(Entries taken from a collection)
━━━━━━━━
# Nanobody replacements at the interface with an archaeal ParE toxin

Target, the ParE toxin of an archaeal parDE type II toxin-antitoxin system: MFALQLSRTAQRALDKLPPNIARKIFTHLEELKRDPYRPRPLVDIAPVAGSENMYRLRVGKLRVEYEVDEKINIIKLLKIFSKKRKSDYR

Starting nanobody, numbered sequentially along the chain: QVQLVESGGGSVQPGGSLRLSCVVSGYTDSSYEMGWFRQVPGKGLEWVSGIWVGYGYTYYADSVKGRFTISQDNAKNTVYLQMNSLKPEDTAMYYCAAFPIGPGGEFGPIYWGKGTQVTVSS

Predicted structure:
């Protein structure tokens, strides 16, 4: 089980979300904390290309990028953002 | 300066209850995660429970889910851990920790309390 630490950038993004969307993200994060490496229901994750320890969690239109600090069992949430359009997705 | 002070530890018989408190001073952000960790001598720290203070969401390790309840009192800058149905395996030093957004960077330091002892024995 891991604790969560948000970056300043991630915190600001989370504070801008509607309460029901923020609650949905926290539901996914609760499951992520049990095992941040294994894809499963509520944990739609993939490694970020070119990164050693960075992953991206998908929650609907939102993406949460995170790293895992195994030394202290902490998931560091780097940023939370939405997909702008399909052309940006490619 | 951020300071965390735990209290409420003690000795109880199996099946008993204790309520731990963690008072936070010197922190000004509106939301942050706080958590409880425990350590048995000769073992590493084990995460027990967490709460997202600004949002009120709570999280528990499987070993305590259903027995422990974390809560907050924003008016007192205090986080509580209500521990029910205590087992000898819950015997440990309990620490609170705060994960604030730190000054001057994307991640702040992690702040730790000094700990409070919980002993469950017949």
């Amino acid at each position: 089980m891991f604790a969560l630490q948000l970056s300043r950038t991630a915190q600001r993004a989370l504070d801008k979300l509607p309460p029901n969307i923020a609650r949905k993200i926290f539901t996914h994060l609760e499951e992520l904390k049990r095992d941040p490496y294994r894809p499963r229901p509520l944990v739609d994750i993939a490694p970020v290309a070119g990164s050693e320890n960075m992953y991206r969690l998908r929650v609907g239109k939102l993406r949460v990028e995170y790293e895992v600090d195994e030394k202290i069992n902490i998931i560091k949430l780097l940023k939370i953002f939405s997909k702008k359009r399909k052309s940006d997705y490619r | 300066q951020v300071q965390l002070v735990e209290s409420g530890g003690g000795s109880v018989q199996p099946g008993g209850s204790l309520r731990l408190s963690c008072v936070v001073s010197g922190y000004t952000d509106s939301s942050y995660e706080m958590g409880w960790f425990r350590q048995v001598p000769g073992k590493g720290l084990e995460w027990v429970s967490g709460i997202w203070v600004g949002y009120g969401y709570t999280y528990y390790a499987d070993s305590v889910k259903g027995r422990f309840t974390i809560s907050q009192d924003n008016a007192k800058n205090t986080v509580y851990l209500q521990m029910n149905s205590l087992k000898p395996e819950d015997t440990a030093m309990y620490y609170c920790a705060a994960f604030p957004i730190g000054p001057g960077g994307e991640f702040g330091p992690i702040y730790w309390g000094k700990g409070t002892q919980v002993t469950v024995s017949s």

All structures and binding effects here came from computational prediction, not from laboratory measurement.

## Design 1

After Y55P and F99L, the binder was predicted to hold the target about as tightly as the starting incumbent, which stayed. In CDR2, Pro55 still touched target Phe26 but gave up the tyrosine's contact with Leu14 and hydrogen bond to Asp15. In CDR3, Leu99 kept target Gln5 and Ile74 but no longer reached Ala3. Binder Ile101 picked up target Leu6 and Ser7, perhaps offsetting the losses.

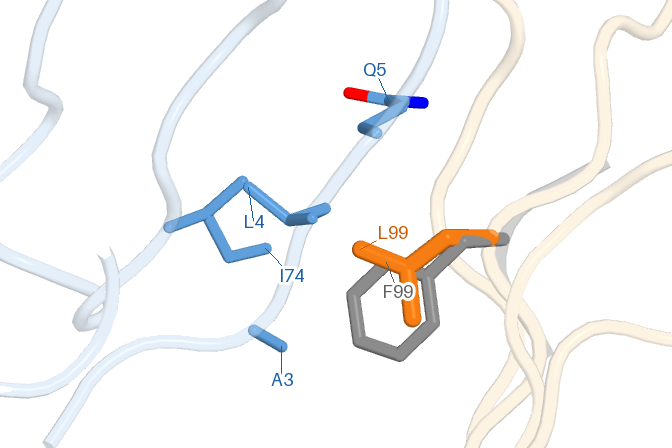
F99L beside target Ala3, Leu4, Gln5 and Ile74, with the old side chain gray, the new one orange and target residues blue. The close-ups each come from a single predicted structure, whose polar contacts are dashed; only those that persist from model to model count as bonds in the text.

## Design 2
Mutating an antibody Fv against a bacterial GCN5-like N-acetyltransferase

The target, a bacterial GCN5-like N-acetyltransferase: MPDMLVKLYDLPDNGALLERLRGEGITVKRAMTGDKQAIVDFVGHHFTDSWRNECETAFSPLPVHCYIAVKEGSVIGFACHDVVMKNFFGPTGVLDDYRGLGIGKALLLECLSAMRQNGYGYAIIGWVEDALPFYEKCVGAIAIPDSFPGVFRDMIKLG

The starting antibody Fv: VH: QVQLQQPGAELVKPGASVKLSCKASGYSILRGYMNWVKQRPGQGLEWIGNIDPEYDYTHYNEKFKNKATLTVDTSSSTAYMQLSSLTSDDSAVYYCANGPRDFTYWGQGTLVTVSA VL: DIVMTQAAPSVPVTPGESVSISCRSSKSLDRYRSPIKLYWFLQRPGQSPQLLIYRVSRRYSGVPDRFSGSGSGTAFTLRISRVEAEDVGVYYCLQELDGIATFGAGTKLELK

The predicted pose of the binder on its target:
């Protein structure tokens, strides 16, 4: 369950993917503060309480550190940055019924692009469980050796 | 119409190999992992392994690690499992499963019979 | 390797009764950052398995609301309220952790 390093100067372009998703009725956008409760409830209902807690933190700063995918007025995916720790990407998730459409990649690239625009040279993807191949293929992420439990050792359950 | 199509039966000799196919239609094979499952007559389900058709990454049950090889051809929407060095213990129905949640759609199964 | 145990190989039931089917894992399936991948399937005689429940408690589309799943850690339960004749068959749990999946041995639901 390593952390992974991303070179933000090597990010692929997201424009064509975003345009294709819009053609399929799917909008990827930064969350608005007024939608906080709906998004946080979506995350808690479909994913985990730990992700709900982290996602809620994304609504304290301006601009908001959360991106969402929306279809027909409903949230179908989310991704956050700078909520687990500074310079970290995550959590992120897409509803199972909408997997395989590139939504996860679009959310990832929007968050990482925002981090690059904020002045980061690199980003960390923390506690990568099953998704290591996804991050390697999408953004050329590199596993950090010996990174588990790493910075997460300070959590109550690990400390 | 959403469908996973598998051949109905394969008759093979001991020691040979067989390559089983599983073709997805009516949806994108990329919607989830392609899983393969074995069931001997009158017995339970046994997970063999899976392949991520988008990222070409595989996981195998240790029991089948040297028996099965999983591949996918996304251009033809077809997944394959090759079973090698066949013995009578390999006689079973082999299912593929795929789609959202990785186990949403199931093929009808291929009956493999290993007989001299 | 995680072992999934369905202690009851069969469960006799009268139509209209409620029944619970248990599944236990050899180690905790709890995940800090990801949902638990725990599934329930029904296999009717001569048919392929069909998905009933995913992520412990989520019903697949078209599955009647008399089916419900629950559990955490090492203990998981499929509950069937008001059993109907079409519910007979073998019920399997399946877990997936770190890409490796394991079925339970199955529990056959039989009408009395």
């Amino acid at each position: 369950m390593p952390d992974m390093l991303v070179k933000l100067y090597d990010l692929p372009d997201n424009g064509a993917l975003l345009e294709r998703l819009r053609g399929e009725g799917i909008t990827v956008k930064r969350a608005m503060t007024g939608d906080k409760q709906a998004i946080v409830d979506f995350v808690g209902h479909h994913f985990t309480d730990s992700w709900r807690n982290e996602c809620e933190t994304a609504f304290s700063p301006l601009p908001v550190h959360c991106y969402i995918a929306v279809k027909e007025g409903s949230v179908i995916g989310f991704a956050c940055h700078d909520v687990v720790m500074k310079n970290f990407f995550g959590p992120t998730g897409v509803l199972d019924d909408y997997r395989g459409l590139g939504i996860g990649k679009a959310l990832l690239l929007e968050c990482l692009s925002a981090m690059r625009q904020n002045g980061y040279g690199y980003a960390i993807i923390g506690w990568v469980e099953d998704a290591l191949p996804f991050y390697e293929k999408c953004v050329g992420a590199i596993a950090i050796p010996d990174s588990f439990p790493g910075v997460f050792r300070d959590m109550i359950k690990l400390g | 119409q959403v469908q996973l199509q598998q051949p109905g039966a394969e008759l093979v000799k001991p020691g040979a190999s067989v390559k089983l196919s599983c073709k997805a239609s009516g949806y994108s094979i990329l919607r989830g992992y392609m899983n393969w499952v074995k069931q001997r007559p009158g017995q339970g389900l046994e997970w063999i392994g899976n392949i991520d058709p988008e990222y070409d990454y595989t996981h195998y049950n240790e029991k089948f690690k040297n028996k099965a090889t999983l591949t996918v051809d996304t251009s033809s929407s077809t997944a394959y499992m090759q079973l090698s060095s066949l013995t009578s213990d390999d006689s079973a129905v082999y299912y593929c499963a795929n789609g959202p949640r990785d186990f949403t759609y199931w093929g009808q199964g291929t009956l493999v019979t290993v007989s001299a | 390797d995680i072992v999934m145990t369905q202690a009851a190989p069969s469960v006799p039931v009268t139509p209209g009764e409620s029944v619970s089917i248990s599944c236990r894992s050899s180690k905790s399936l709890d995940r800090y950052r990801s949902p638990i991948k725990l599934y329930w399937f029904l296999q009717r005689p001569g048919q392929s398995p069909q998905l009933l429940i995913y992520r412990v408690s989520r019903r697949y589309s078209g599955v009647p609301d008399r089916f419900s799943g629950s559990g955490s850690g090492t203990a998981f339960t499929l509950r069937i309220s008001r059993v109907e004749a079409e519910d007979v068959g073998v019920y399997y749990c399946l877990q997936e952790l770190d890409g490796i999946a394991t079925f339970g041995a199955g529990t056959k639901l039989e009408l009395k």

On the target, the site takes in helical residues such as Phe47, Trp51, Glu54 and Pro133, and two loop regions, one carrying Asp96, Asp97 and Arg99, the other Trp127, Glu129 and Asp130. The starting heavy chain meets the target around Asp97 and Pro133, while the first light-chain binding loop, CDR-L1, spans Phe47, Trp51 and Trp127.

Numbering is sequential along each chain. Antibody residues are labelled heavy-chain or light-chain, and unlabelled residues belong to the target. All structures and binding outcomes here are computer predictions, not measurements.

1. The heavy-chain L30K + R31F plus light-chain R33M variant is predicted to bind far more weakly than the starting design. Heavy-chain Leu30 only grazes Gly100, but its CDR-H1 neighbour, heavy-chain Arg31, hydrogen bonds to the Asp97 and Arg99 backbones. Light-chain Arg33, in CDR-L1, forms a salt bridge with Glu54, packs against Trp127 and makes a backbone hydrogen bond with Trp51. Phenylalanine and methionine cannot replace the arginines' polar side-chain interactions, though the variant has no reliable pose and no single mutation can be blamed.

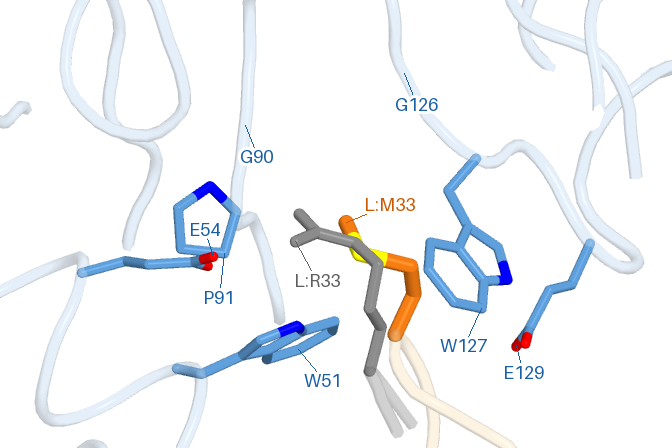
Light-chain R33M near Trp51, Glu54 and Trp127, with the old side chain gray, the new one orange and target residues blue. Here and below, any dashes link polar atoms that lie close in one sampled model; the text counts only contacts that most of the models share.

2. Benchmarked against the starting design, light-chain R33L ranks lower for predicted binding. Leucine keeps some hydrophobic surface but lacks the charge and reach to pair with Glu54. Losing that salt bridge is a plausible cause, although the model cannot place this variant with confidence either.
━━━━━━━━
What this task involves
Only the lines from the one containing "Light-chain R33M near" through the final line above should be duplicated, exactly as they stand.

Answer space
Light-chain R33M near Trp51, Glu54 and Trp127, with the old side chain gray, the new one orange and target residues blue. Here and below, any dashes link polar atoms that lie close in one sampled model; the text counts only contacts that most of the models share.

2. Benchmarked against the starting design, light-chain R33L ranks lower for predicted binding. Leucine keeps some hydrophobic surface but lacks the charge and reach to pair with Glu54. Losing that salt bridge is a plausible cause, although the model cannot place this variant with confidence either.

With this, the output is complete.